Tak lama kemudian seseorang mengetik pintu dari luar. "Siapa?" tanya Annisa sambil berteriak.

"Layanan kamar," jawabnya dari balik pintu.

Annisa pun membukakan pintu. Namun, rupanya Abizar ingin melakukan hal yang sama. Bahu Abizar menyenggol bahu Annisa hingga Annisa hampir saja jatuh. Untung saja tangan Abizar dengan sigap menangkap pinggang sang istri. Sejenak tatapan mereka bertemu. Jantung Annisa berdegup kencang, begitu pula dengan jantung Abizar.

Annisa tersadar dari lamunannya. "Dih, apaan sih pegang-pegang?" kata Annisa.

Abizar melepas pegangan tangannya hingga tubuh Annisa terjatuh. Abizar terkekeh di saat melihat Annisa kesakitan mengusap pantatnya yang linu. "Rese," umpat Annisa lirih.

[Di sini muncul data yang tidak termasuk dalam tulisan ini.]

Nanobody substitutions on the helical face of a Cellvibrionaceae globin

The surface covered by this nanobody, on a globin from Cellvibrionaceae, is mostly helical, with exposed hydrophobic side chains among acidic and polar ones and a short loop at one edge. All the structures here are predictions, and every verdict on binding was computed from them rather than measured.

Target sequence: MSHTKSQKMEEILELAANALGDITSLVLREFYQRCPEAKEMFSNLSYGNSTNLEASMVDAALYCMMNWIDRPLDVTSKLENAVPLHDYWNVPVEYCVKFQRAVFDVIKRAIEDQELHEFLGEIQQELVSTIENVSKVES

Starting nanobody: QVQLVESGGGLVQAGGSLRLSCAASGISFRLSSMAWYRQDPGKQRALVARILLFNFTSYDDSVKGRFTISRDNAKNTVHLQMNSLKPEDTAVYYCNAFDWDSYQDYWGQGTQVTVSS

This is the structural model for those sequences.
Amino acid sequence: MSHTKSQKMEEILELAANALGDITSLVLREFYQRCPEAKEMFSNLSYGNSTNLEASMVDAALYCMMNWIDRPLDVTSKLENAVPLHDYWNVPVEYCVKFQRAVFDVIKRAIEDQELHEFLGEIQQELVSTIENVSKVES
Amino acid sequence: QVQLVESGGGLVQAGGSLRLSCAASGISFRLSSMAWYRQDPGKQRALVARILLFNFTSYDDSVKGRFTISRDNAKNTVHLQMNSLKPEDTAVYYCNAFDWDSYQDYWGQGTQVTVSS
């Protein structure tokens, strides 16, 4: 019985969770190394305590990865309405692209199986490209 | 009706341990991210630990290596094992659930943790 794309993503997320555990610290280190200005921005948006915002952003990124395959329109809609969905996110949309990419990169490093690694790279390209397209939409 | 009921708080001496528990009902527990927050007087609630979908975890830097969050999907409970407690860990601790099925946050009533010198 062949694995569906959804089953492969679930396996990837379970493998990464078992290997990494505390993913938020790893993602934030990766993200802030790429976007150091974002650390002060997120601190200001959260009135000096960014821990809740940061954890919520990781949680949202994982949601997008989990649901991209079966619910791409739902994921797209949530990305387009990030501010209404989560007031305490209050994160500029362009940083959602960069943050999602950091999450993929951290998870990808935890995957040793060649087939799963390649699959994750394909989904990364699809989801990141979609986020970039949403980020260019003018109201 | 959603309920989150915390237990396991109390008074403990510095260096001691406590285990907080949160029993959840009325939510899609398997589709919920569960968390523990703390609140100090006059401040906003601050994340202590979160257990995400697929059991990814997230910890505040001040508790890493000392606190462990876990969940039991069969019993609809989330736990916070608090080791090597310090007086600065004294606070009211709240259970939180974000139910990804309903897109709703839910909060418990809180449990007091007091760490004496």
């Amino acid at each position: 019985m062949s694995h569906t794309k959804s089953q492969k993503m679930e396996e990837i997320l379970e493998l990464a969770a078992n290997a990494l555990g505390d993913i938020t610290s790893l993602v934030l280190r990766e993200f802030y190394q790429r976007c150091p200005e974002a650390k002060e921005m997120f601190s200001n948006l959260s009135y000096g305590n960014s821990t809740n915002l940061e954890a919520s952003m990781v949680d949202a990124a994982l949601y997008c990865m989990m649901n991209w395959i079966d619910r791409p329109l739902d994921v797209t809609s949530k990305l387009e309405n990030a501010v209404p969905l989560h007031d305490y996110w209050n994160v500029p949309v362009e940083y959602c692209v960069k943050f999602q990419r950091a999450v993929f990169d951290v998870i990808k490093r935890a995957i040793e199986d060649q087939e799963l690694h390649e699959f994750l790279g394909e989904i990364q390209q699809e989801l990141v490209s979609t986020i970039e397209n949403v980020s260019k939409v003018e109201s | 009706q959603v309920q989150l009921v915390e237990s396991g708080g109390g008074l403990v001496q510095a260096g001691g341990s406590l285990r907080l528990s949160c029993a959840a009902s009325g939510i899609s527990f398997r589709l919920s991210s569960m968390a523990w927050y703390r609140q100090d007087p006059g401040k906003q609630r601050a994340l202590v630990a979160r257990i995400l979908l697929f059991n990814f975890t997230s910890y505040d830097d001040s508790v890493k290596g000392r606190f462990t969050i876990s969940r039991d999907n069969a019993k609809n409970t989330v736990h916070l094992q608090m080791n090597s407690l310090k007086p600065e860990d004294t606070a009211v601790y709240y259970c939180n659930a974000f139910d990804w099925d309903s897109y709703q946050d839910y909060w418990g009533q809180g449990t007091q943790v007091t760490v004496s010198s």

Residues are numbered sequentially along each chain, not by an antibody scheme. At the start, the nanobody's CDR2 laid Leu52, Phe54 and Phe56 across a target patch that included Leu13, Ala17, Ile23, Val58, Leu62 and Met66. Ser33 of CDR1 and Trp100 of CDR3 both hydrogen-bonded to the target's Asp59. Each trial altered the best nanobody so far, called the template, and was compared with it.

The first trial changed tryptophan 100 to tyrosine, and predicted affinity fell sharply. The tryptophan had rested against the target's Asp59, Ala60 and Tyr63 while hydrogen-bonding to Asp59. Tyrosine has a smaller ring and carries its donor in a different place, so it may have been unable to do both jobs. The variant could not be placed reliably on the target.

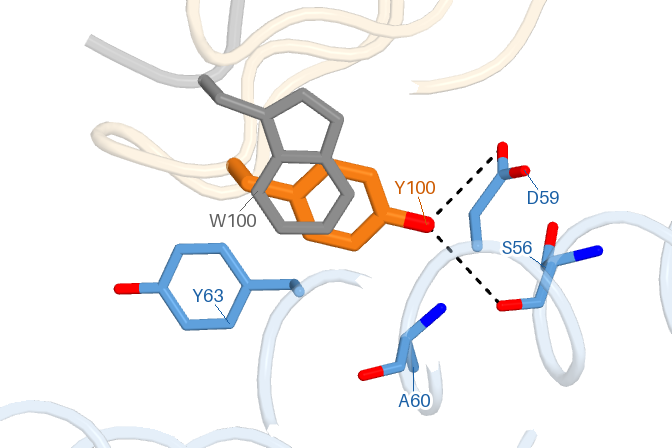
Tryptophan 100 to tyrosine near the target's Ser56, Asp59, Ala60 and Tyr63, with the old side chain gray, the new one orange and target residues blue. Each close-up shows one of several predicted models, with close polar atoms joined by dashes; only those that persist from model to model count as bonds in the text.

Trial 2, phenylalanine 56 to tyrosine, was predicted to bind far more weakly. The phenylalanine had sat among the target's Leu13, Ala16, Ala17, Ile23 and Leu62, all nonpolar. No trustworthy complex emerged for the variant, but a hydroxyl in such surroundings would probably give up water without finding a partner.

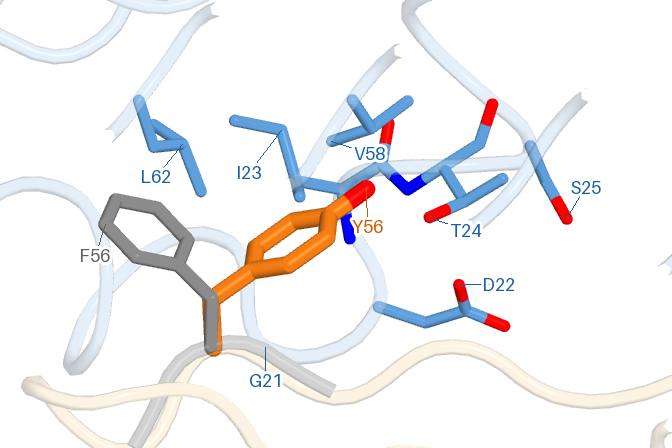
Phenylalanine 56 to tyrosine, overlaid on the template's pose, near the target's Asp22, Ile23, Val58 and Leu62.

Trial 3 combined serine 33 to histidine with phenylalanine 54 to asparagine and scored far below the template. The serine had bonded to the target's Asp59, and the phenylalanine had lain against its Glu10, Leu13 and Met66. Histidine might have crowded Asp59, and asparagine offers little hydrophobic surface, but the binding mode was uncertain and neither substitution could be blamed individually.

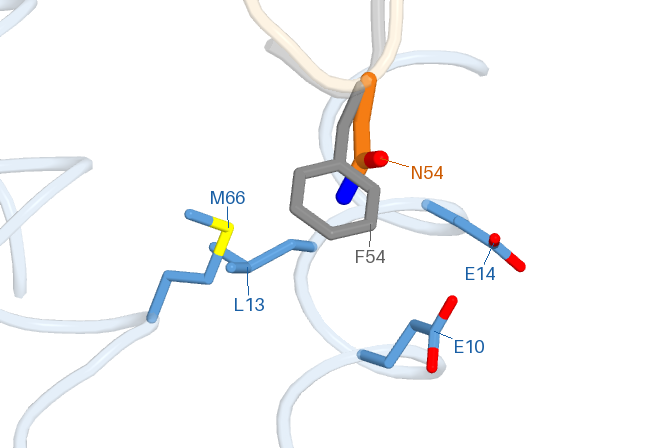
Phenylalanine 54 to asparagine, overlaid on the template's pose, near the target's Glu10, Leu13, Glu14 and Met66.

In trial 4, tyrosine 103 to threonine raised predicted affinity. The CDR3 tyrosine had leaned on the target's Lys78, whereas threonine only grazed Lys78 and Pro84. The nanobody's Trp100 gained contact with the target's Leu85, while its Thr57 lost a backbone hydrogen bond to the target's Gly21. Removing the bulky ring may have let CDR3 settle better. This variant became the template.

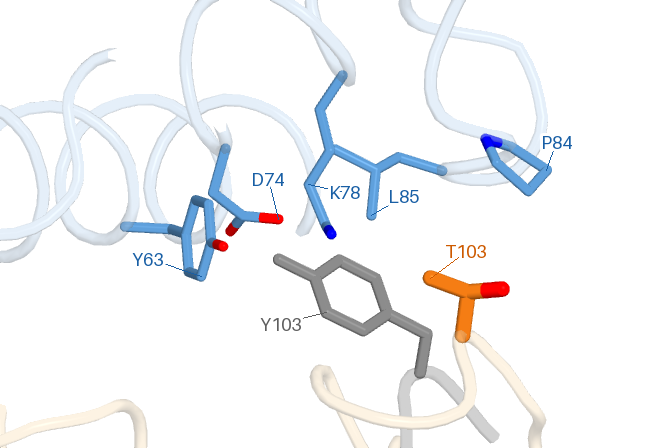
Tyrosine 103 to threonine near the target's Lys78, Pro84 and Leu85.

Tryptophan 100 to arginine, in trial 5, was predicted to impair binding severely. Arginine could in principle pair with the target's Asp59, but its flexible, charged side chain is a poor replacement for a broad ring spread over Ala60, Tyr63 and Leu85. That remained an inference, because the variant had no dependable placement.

Abizar membuka pintu yang merupakan layanan kamar. Abizar menerima sebuah kado yang berukuran besar. Abizar memeriksa nama pengirim. "Cintya," gumam Abizar.

Annisa menatap curiga pada kotak kado yang dibawa suaminya. "Itu apa?" tanya Annisa.

"Bukan apa-apa," jawab Abizar ketus. Setelah itu dia berbaring di atas sofa lalu memejamkan matanya.

Keesokan harinya, Willa mengetuk pintu kamar sang adik. "Abi, Abi," teriak Willa.

Kebetulan Annisa yang selesai mandi membukakan pintu untuk kakak iparnya. Willa berpikir lain ketika melihat rambut Annisa yang basah. Willa tersenyum penuh arti. "Maaf ya kakak ganggu kalian. Ini amplop cokelat dari papa untuk Abizar."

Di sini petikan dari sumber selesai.